First I am going to examine ransomware. This is an interesting case, as it has been around for quite some time now. The attack method dates all the way back to 2016. You would think that they would have been stopped by now, and you would be somewhat correct. Gone are the days of spreading ransomware through spam emails and outbreaks, where the philosophy was to cast a net as wide as possible and see what we catch. Today ransomware exists as a targeted attack on an individual or specific group. The goal of doing ransomware attacks this way is to carry out one strong attack, which will yield more reward then many weaker attacks. So how do they work? You gain entry into a system via weak Remote desktop protocol passwords. Escalate your privileges up to administrator. Use your new privileges to overcome security software. Spread your ransomware to encrypt files on the system. Finally leave a message with the ultimatum,” If you want your files to be decrypted, contact via email or dark web website.” And then you wait. If they pay the ransom, then mission success for the hacker. If they do not pay the ransom then it is almost inconsequential to the hacker. They will just move onto the next target and try again.

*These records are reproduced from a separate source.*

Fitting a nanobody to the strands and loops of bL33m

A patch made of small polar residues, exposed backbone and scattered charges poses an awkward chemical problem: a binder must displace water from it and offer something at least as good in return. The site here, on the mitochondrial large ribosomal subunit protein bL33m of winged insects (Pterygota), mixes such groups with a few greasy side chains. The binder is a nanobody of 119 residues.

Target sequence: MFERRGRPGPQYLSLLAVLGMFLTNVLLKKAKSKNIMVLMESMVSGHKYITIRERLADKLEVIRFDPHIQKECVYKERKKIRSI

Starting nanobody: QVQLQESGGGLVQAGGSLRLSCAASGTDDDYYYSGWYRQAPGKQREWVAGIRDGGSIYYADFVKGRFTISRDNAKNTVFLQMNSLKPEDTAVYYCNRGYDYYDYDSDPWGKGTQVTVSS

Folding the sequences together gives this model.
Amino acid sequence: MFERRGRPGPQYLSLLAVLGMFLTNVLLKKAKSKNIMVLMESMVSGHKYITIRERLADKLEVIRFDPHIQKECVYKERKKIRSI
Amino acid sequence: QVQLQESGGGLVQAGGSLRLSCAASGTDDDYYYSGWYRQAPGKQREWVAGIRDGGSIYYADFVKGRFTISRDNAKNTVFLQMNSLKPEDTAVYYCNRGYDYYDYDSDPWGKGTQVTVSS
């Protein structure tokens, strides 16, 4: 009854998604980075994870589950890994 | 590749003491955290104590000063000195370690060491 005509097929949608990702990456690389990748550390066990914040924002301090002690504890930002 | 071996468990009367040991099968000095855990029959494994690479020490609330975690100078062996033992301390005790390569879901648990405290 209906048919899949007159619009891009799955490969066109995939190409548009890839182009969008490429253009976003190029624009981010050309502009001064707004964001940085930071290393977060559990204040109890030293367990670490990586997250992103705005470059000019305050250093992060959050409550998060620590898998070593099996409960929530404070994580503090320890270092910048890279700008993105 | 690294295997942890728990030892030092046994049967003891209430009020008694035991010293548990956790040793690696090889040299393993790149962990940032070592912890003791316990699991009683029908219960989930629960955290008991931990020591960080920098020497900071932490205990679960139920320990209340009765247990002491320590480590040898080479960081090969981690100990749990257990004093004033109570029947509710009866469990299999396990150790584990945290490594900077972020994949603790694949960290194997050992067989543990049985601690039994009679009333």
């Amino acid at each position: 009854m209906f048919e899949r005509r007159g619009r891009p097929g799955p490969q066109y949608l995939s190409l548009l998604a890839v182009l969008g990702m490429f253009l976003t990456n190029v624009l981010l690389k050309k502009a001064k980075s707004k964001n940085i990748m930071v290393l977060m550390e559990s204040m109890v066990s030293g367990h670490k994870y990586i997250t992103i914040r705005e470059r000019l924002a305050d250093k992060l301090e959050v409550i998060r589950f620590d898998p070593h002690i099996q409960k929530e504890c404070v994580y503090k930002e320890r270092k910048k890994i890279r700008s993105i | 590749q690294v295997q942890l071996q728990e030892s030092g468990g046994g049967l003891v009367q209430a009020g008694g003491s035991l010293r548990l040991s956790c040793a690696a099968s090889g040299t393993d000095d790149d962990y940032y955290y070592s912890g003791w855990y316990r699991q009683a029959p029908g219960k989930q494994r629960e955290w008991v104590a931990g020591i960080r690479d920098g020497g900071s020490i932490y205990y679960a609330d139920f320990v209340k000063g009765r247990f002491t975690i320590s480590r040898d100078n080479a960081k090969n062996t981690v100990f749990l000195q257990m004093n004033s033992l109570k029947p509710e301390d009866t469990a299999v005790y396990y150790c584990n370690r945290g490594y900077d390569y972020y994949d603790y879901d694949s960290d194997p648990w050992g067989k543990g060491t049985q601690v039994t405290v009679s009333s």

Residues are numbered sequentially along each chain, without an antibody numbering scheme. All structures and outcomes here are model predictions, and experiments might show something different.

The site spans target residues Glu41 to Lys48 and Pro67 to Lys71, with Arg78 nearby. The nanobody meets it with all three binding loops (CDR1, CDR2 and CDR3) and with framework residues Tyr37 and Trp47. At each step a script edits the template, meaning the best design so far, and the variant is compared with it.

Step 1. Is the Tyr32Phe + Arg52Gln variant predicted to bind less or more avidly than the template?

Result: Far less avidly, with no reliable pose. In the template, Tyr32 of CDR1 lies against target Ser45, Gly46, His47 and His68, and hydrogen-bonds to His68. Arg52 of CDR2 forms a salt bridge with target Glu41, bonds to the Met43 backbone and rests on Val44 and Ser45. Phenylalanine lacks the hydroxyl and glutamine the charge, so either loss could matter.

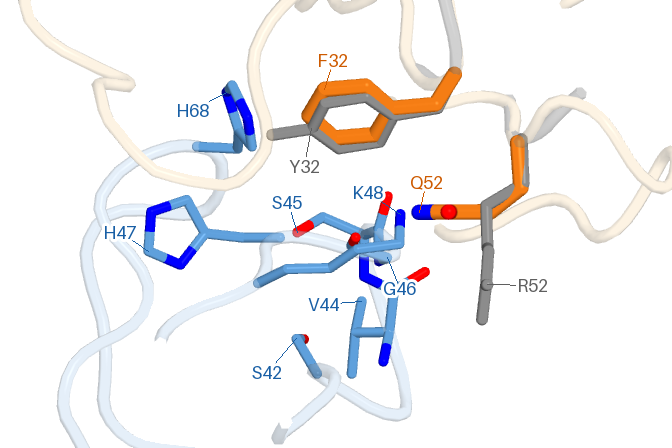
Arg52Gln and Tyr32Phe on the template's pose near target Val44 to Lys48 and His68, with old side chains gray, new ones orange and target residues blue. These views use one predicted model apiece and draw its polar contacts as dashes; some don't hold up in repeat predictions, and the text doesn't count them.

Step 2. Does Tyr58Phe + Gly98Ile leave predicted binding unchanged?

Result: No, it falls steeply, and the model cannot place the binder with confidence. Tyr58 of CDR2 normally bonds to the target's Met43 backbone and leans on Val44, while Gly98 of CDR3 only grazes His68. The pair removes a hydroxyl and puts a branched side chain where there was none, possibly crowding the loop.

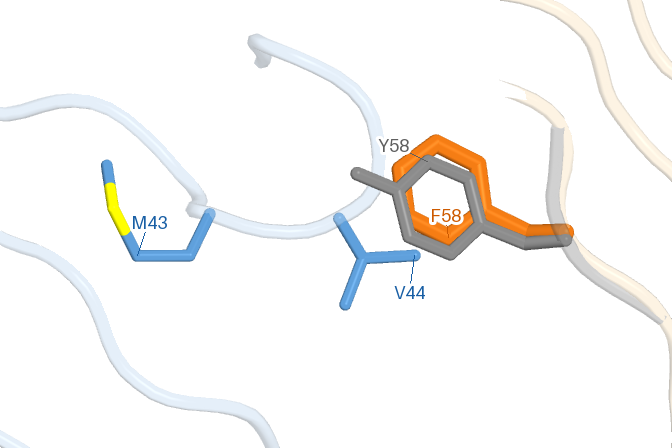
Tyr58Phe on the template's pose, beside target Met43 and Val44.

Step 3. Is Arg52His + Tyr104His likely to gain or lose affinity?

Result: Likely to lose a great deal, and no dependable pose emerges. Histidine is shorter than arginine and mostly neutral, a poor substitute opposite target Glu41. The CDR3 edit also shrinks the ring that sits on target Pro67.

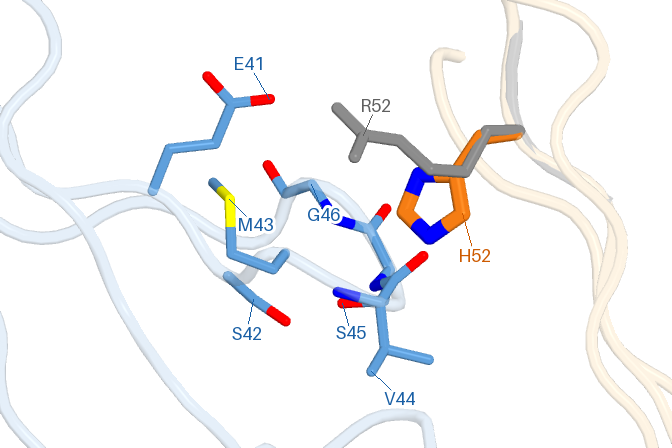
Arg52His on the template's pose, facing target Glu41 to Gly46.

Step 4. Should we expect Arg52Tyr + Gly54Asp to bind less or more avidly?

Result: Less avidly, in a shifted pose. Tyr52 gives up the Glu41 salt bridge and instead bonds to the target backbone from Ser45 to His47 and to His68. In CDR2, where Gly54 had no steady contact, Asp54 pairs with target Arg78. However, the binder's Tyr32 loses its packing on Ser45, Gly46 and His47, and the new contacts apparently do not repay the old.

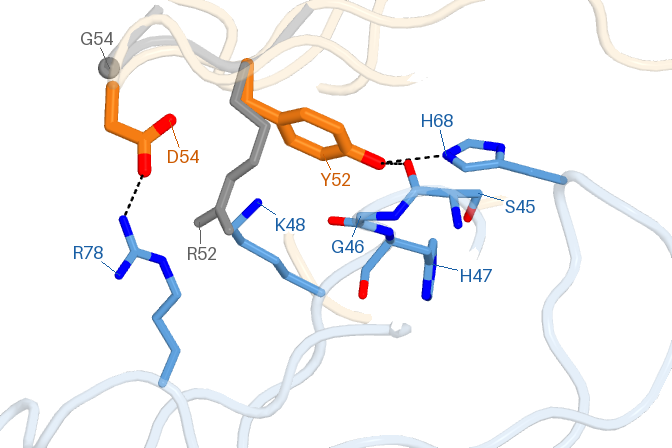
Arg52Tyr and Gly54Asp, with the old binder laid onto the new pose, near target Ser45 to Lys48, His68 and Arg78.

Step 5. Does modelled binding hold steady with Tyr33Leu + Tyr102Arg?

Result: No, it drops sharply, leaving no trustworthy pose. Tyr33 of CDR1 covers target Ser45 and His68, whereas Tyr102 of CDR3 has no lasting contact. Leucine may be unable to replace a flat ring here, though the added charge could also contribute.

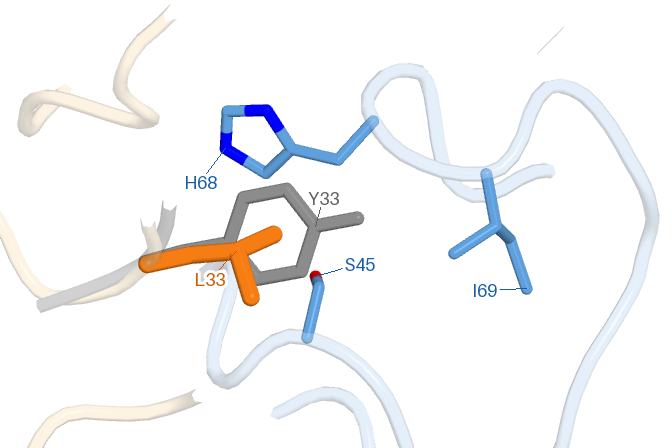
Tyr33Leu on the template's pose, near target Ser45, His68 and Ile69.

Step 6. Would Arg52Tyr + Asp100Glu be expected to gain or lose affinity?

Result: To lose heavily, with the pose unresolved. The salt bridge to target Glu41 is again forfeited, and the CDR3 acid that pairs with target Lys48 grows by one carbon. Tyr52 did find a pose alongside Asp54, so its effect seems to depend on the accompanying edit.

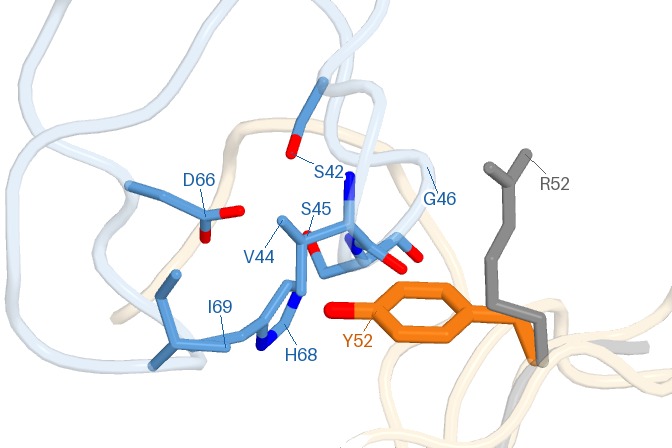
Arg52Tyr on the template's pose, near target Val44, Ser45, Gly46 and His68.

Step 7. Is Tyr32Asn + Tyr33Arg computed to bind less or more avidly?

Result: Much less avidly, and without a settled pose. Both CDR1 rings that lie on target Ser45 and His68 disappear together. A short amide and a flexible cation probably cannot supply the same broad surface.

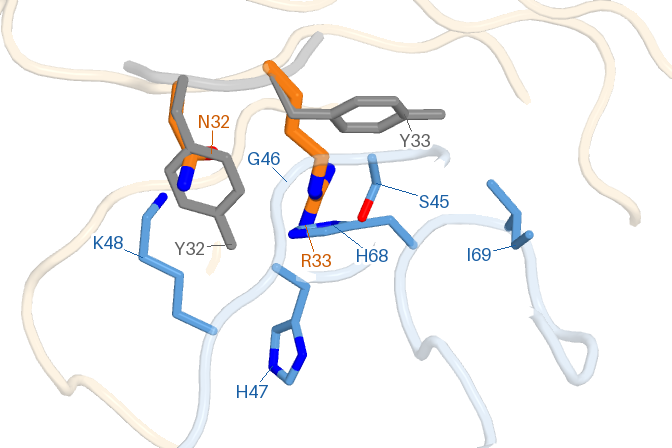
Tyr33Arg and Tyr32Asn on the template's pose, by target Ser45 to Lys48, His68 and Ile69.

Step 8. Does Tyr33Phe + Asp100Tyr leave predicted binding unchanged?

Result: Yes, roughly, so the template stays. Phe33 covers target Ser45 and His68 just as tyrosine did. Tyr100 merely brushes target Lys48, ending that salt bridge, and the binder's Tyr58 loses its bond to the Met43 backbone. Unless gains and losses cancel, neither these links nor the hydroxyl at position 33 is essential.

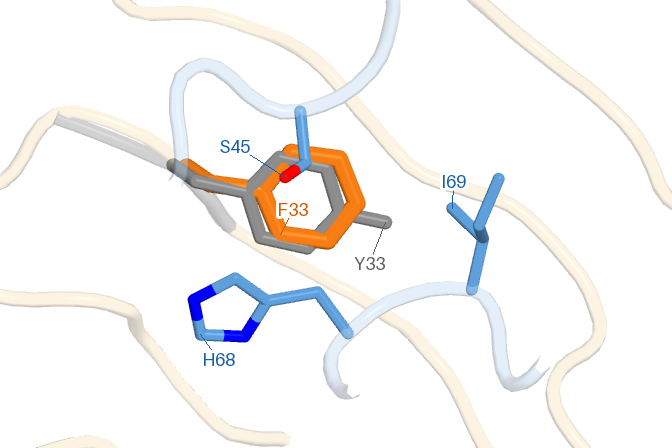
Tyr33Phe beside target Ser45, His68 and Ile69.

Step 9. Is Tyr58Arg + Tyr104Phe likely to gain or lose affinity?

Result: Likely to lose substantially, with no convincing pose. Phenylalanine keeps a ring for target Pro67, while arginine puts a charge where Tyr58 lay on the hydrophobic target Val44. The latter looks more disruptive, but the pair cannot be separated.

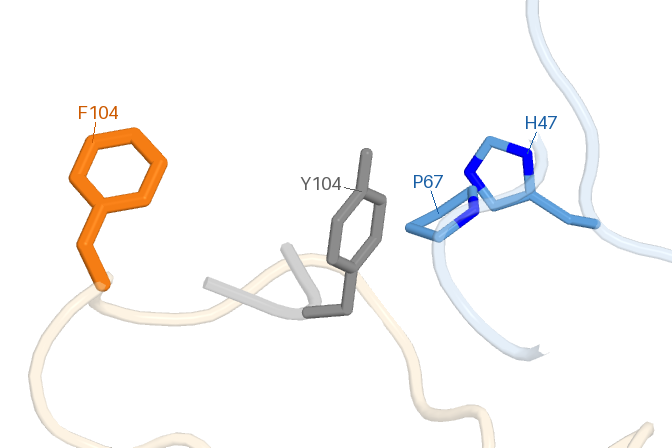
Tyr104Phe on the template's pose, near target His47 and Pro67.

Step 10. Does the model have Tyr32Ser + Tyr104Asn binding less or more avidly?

The other form of attack that is of interest is a cryptocurrency mining malware. What this attack does is take over a machine and use it to mine cryptocurrency for a hacker. This attack is very different because it requires no interaction between the hacker and the hacked. Unlike the previous method, this one allows the hacker to try and remain undetected. For ransomware, the hacked has the choice to either give up their machine and data, or give into the hacker. This method though gives no choice to the hacked. If they don’t hear their computer fan operating louder, then they will have no idea that they have been hacked. In addition to these facts, cryptocurrency is effectively an unregulated currency. This means that once the hacker has it, they are in the clear. If a hacker were to steal bank account credentials, there are still difficulties with actually attaining the currency inside of those bank accounts. A problem with this method however is that the profits are not immediate, they take time to incur. If ransomware is successful, then profits are made instantly.
So who is at risk for these attacks? Ransomware attacks are targeted attacks. They go after one group or individual. That group or individual will have to give up money in order to secure themselves. It is as simple as this; if you do not have money or credit, you are at a very low risk of this attack. The goal of ransomware is to get ransom. A hacker will go after someone who they know will be able to pay ransom. They are not going to go after the poor because they have very little to offer. A cryptomining attack however can happen to anybody. You don’t need any money or credit, if you have a computer it can be used for mining cryptocurrency. In terms of large targets we can look at Vietnam. Last year malware cost Vietnam 12.3 trillion VND or the equivalent of 540 million USD.